↓

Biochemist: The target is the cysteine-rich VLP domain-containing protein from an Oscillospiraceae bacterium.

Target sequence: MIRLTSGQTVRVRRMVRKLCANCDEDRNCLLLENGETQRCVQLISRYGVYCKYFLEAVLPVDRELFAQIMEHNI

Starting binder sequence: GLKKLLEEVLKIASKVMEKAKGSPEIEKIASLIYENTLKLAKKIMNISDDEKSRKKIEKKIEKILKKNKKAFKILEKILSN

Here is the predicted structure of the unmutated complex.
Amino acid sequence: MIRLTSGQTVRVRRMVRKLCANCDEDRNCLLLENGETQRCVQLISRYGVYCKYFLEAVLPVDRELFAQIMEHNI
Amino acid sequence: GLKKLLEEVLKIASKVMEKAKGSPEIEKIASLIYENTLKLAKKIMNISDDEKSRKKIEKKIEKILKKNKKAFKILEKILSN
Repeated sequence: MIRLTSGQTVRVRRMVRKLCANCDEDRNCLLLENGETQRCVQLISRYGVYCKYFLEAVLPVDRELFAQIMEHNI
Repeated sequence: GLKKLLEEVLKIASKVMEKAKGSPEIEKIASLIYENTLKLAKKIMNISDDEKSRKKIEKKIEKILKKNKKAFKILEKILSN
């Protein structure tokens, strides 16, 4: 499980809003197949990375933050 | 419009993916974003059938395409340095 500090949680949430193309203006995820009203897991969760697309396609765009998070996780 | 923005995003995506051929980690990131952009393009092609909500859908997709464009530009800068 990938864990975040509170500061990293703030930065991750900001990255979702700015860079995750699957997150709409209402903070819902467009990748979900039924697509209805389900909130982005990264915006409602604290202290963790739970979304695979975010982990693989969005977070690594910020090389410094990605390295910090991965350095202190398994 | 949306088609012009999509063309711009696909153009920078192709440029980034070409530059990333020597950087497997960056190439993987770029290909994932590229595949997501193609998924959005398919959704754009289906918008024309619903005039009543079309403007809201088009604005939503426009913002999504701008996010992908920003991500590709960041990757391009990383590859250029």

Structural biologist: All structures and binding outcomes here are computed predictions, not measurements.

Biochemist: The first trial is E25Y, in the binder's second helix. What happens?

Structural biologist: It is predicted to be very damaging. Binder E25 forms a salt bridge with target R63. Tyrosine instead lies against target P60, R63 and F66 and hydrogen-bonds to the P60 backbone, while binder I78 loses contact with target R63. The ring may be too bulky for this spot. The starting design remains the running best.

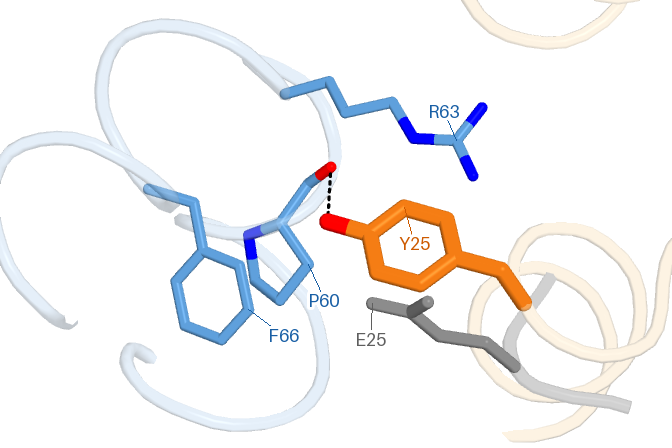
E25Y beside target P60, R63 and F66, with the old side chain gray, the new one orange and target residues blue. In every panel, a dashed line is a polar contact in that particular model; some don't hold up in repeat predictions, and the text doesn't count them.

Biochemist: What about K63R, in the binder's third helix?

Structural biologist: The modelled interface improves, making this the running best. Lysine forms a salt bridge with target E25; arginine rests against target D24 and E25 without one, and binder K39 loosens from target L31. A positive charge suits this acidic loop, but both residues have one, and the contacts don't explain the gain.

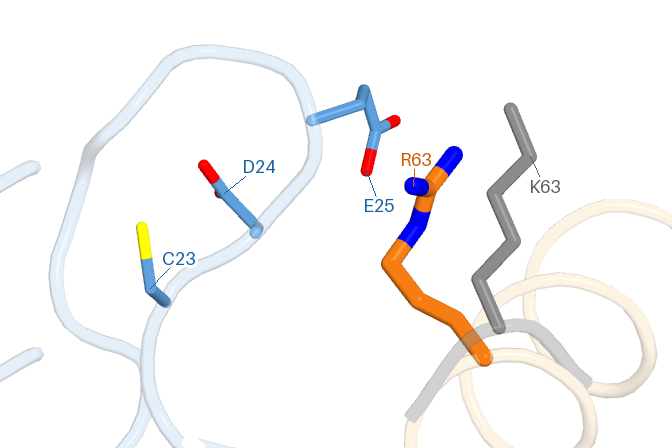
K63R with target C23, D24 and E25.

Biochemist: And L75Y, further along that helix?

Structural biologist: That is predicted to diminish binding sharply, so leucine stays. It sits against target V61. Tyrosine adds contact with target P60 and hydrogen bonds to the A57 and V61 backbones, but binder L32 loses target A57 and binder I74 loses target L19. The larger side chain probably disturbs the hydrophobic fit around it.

↑

◆ **ASSIGNMENT**: Excluding the pictures, transcribe each entry above word for word.

◆ **TASK ANSWER**:
Biochemist: The target is the cysteine-rich VLP domain-containing protein from an Oscillospiraceae bacterium.

Target sequence: MIRLTSGQTVRVRRMVRKLCANCDEDRNCLLLENGETQRCVQLISRYGVYCKYFLEAVLPVDRELFAQIMEHNI

Starting binder sequence: GLKKLLEEVLKIASKVMEKAKGSPEIEKIASLIYENTLKLAKKIMNISDDEKSRKKIEKKIEKILKKNKKAFKILEKILSN

Here is the predicted structure of the unmutated complex.
Amino acid sequence: MIRLTSGQTVRVRRMVRKLCANCDEDRNCLLLENGETQRCVQLISRYGVYCKYFLEAVLPVDRELFAQIMEHNI
Amino acid sequence: GLKKLLEEVLKIASKVMEKAKGSPEIEKIASLIYENTLKLAKKIMNISDDEKSRKKIEKKIEKILKKNKKAFKILEKILSN
Repeated sequence: MIRLTSGQTVRVRRMVRKLCANCDEDRNCLLLENGETQRCVQLISRYGVYCKYFLEAVLPVDRELFAQIMEHNI
Repeated sequence: GLKKLLEEVLKIASKVMEKAKGSPEIEKIASLIYENTLKLAKKIMNISDDEKSRKKIEKKIEKILKKNKKAFKILEKILSN
């Protein structure tokens, strides 16, 4: 499980809003197949990375933050 | 419009993916974003059938395409340095 500090949680949430193309203006995820009203897991969760697309396609765009998070996780 | 923005995003995506051929980690990131952009393009092609909500859908997709464009530009800068 990938864990975040509170500061990293703030930065991750900001990255979702700015860079995750699957997150709409209402903070819902467009990748979900039924697509209805389900909130982005990264915006409602604290202290963790739970979304695979975010982990693989969005977070690594910020090389410094990605390295910090991965350095202190398994 | 949306088609012009999509063309711009696909153009920078192709440029980034070409530059990333020597950087497997960056190439993987770029290909994932590229595949997501193609998924959005398919959704754009289906918008024309619903005039009543079309403007809201088009604005939503426009913002999504701008996010992908920003991500590709960041990757391009990383590859250029």

Structural biologist: All structures and binding outcomes here are computed predictions, not measurements.

Biochemist: The first trial is E25Y, in the binder's second helix. What happens?

Structural biologist: It is predicted to be very damaging. Binder E25 forms a salt bridge with target R63. Tyrosine instead lies against target P60, R63 and F66 and hydrogen-bonds to the P60 backbone, while binder I78 loses contact with target R63. The ring may be too bulky for this spot. The starting design remains the running best.

E25Y beside target P60, R63 and F66, with the old side chain gray, the new one orange and target residues blue. In every panel, a dashed line is a polar contact in that particular model; some don't hold up in repeat predictions, and the text doesn't count them.

Biochemist: What about K63R, in the binder's third helix?

Structural biologist: The modelled interface improves, making this the running best. Lysine forms a salt bridge with target E25; arginine rests against target D24 and E25 without one, and binder K39 loosens from target L31. A positive charge suits this acidic loop, but both residues have one, and the contacts don't explain the gain.

K63R with target C23, D24 and E25.

Biochemist: And L75Y, further along that helix?

Structural biologist: That is predicted to diminish binding sharply, so leucine stays. It sits against target V61. Tyrosine adds contact with target P60 and hydrogen bonds to the A57 and V61 backbones, but binder L32 loses target A57 and binder I74 loses target L19. The larger side chain probably disturbs the hydrophobic fit around it.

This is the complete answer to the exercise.